Такун смотрела на дочь. Вымоленное, выстраданное ее дитя. Что Тэмулгэн знает об этом? Ничего. Он мужчина, охотник, хозяин, его ли дело думать, как женщины вынашивают и рожают детей? Как молила она богов, заклинала духов: подарите мне дочь, подарите! Ту, что будет моим отражением, моим продолжением, ту, что будет рядом, я буду учить ее ставить булсу и печь хлеб, плести косы и вышивать, сажать овощи и собирать грибы. Мы будем одним целым, о дайте мне дочь, дайте! Не один кувшин жирных сливок вылила она в Олонгу, не одну курицу закопала под священной сосной.

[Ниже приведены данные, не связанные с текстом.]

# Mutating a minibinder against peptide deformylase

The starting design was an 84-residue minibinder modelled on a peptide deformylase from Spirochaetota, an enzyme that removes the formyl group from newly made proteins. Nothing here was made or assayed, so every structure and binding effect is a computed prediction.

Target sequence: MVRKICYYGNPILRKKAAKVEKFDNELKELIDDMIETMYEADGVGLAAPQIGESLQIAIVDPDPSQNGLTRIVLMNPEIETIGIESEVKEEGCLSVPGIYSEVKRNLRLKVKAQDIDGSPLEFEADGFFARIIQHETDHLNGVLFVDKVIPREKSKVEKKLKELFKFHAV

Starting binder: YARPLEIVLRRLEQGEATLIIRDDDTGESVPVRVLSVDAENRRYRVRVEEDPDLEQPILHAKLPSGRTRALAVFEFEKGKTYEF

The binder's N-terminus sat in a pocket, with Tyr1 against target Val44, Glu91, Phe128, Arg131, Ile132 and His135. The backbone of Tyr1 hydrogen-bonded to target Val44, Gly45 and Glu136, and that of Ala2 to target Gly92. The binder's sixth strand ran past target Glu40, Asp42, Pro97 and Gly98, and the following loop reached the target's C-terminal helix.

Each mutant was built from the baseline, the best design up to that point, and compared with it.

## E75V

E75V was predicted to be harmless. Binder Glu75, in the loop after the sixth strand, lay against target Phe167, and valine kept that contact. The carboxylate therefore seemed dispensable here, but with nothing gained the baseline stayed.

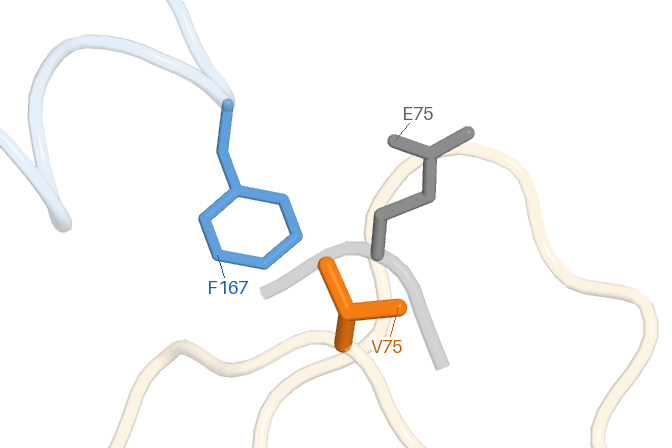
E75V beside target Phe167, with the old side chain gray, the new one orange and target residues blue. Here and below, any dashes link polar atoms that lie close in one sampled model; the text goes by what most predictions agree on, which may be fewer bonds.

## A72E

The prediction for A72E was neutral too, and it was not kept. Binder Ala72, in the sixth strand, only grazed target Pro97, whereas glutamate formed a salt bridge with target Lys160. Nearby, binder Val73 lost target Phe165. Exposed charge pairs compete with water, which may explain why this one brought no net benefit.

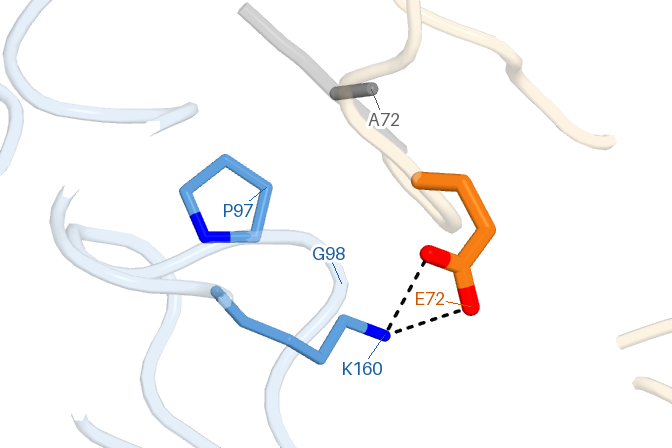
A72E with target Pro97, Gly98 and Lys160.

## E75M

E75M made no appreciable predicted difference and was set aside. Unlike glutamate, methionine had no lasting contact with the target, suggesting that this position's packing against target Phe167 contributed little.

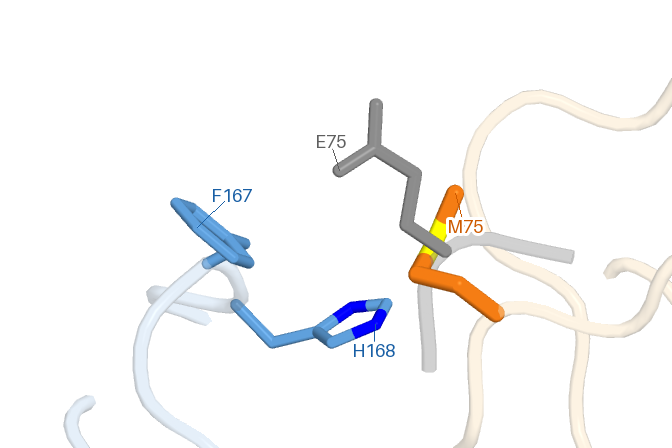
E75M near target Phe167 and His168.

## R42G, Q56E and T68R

С сыновьями было иначе. Они рождались сами по себе и с первой минуты принадлежали отцу, его миру охоты, оружия, огня. Нежные в младенчестве, ласковые, пока не научатся говорить как следует, они уходили от нее один за другим: любопытный Севруджи, дерзкий Лариску́н, насмешливый Атены́к. Вырастали, прорастали сквозь нее, и она улыбалась, радовалась, любовалась ими, гордилась. Было чем гордиться. Все трое вышли ладные да умные, все трое уехали учиться в далекие города да и застряли там, нашли свою судьбу – кто жену, кто работу. А ей ничего не осталось. Да по́лно, Такун, есть ли эти города? Может, все это Навь и твои мальчики растворились в ней?
Севруджи, первенец, – их с отцом гордость, Тхокин любимец, непохожий ни на кого в их семье лицом, зато упрямством был весь в отца, поэтому, может, жили они не очень ладно, и Такун часто думала, что потому он и уехал из дома так рано. Умный очень, вот и уехал. Увел его ум далеко-далёко, откуда письма не идут, птицы не долетают, только приезжают иногда чужие странные люди, шепчутся с Тхокой, и та кивает и особенно приветлива с такими гостями. Они же от Севруджи, ее ненаглядного Сереженьки! Так она его звала, говорила – в честь деда. Того самого, которого никто знать не знает, Тэмулгэн с первого дня сирота. Был, не был, пропал… Вот и Севруджи, ее маленький, ее солнечный, уехал и приезжает в гости все реже и реже, да и когда приезжает, будто телом здесь, а мыслями – там, далеко. Иногда приходят от него люди, приносят весточки, жив, мол, здоров, работает, да вот вам отрез на платья, вот матери серьги невероятной красоты, вот отцу рыболовные снасти, вот сестренке игрушки да книжки… Заботливый Севруджи, этого не отнять.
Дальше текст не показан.